* **Work to complete**
The answer should be each line from the entries below that has the word "pose" in it.

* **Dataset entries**
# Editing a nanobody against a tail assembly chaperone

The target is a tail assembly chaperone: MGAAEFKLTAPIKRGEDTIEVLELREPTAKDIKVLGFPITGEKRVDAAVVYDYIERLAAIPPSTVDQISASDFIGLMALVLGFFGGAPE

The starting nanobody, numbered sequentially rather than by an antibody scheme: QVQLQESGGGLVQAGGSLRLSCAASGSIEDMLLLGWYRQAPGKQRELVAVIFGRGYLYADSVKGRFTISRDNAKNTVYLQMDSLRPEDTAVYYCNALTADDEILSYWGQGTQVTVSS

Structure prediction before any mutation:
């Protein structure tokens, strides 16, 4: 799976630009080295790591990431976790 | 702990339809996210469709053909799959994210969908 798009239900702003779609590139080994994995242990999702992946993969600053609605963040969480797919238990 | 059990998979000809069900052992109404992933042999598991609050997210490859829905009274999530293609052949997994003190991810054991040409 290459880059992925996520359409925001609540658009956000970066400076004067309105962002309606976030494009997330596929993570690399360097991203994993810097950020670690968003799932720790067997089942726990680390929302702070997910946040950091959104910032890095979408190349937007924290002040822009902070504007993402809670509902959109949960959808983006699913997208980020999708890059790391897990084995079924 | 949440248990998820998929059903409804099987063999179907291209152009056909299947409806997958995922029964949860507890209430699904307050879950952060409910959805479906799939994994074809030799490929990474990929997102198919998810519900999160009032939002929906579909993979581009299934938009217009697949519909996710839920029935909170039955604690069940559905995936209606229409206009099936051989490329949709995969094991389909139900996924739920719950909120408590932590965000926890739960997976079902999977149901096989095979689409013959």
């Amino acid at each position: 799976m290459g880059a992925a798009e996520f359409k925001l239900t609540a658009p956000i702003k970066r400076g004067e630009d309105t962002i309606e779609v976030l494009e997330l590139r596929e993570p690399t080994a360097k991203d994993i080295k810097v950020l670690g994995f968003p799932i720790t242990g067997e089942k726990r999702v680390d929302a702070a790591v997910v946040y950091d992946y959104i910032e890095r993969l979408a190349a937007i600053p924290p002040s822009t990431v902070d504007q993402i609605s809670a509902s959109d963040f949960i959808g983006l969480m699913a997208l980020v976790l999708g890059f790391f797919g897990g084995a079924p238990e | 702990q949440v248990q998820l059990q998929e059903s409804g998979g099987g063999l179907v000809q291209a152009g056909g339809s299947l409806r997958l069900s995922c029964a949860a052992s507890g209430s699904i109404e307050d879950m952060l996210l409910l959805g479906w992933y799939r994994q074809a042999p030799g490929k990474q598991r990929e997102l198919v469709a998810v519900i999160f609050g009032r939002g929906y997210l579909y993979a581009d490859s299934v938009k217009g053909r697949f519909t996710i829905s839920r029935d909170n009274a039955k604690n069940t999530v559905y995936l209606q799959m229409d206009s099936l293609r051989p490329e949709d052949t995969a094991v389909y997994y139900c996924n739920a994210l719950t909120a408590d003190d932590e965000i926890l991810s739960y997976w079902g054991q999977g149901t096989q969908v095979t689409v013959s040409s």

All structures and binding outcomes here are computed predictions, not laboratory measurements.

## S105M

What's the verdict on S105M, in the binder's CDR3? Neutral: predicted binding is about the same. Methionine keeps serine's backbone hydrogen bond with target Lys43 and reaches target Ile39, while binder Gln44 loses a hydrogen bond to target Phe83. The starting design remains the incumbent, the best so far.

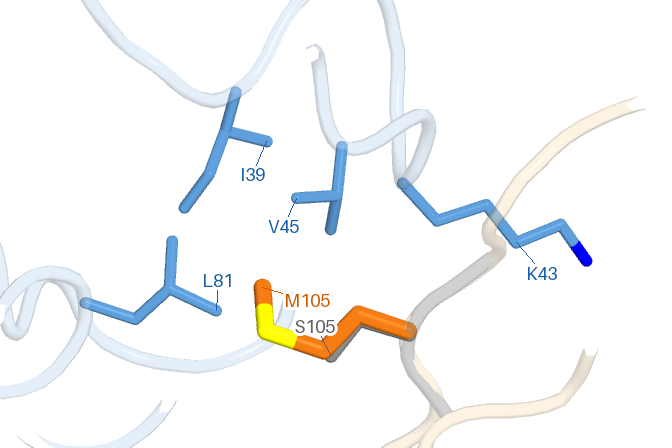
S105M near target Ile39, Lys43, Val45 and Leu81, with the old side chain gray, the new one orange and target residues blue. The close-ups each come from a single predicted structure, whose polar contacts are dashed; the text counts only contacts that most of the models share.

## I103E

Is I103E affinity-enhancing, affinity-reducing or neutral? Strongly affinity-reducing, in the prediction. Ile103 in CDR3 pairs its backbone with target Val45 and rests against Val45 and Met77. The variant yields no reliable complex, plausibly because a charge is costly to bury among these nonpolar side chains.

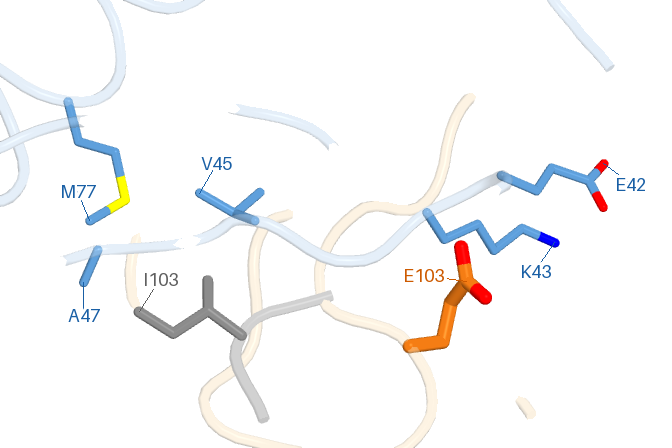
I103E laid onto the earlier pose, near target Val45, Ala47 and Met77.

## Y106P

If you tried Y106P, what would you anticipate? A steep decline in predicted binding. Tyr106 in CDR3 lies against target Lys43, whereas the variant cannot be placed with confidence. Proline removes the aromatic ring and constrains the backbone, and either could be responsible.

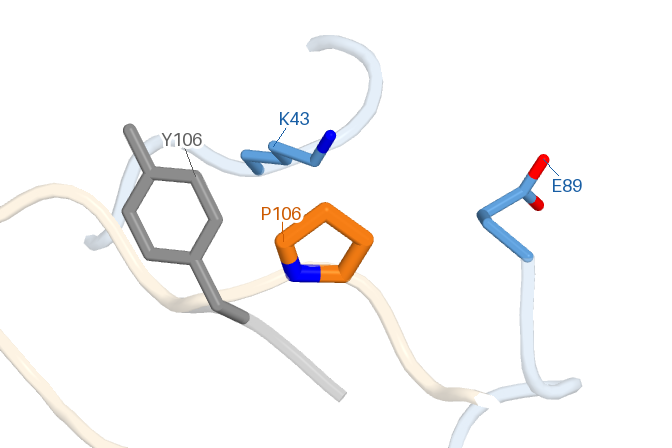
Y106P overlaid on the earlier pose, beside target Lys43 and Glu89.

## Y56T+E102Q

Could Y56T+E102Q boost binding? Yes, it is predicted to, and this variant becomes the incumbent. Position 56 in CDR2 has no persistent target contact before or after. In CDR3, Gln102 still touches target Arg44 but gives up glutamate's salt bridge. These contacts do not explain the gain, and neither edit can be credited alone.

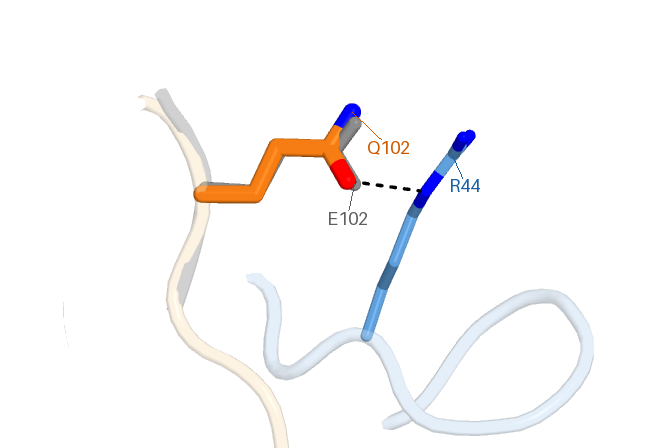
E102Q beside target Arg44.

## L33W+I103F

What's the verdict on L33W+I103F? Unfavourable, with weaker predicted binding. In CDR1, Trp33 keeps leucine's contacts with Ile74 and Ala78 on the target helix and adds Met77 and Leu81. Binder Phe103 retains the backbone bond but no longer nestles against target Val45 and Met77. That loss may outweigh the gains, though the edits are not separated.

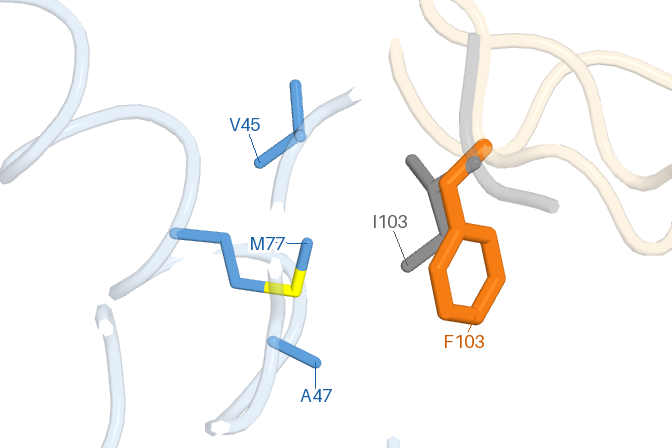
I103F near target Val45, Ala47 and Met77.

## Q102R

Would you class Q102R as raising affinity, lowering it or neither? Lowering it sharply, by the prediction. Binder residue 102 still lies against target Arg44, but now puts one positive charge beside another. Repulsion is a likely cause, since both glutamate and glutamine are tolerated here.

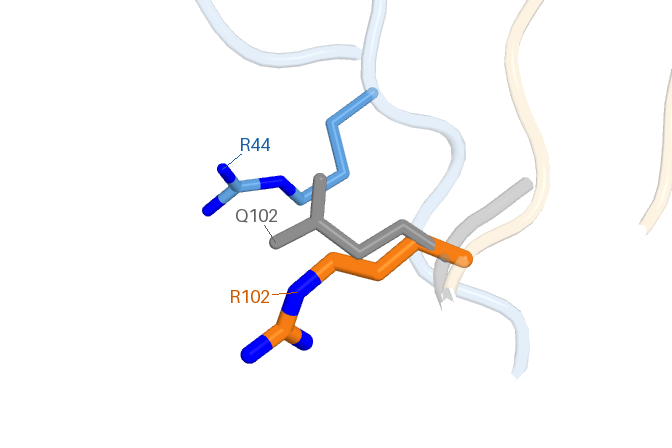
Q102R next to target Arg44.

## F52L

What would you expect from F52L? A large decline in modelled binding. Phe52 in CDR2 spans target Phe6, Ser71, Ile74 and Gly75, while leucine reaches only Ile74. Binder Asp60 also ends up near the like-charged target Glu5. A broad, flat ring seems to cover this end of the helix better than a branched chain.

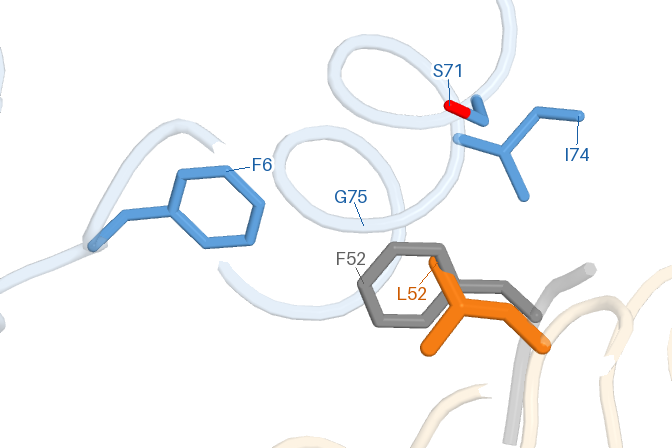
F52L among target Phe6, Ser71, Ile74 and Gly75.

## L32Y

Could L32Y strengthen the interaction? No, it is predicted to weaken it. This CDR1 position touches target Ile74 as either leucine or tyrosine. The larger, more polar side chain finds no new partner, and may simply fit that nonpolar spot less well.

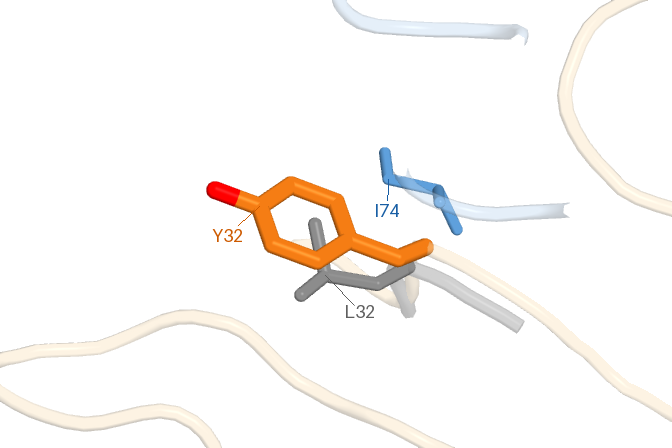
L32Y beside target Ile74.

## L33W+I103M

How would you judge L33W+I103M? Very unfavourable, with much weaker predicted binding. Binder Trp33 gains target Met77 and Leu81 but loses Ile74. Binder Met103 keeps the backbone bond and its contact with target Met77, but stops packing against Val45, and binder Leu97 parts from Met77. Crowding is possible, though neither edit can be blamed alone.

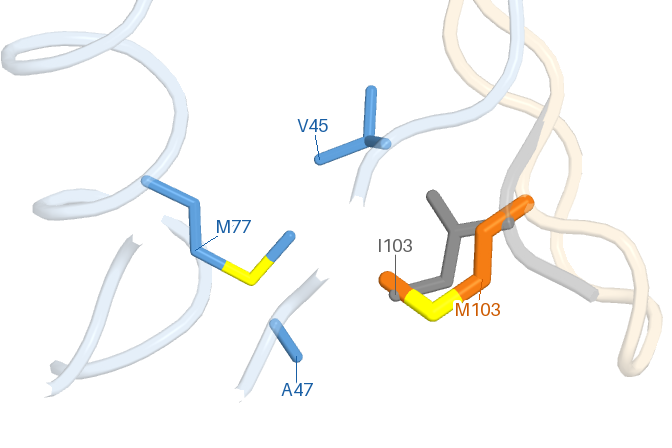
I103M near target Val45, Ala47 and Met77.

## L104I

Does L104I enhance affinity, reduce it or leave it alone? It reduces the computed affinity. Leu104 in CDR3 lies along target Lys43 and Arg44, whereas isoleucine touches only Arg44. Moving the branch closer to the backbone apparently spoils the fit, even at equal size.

* **Response to the task**
I103E laid onto the earlier pose, near target Val45, Ala47 and Met77.
Y106P overlaid on the earlier pose, beside target Lys43 and Glu89.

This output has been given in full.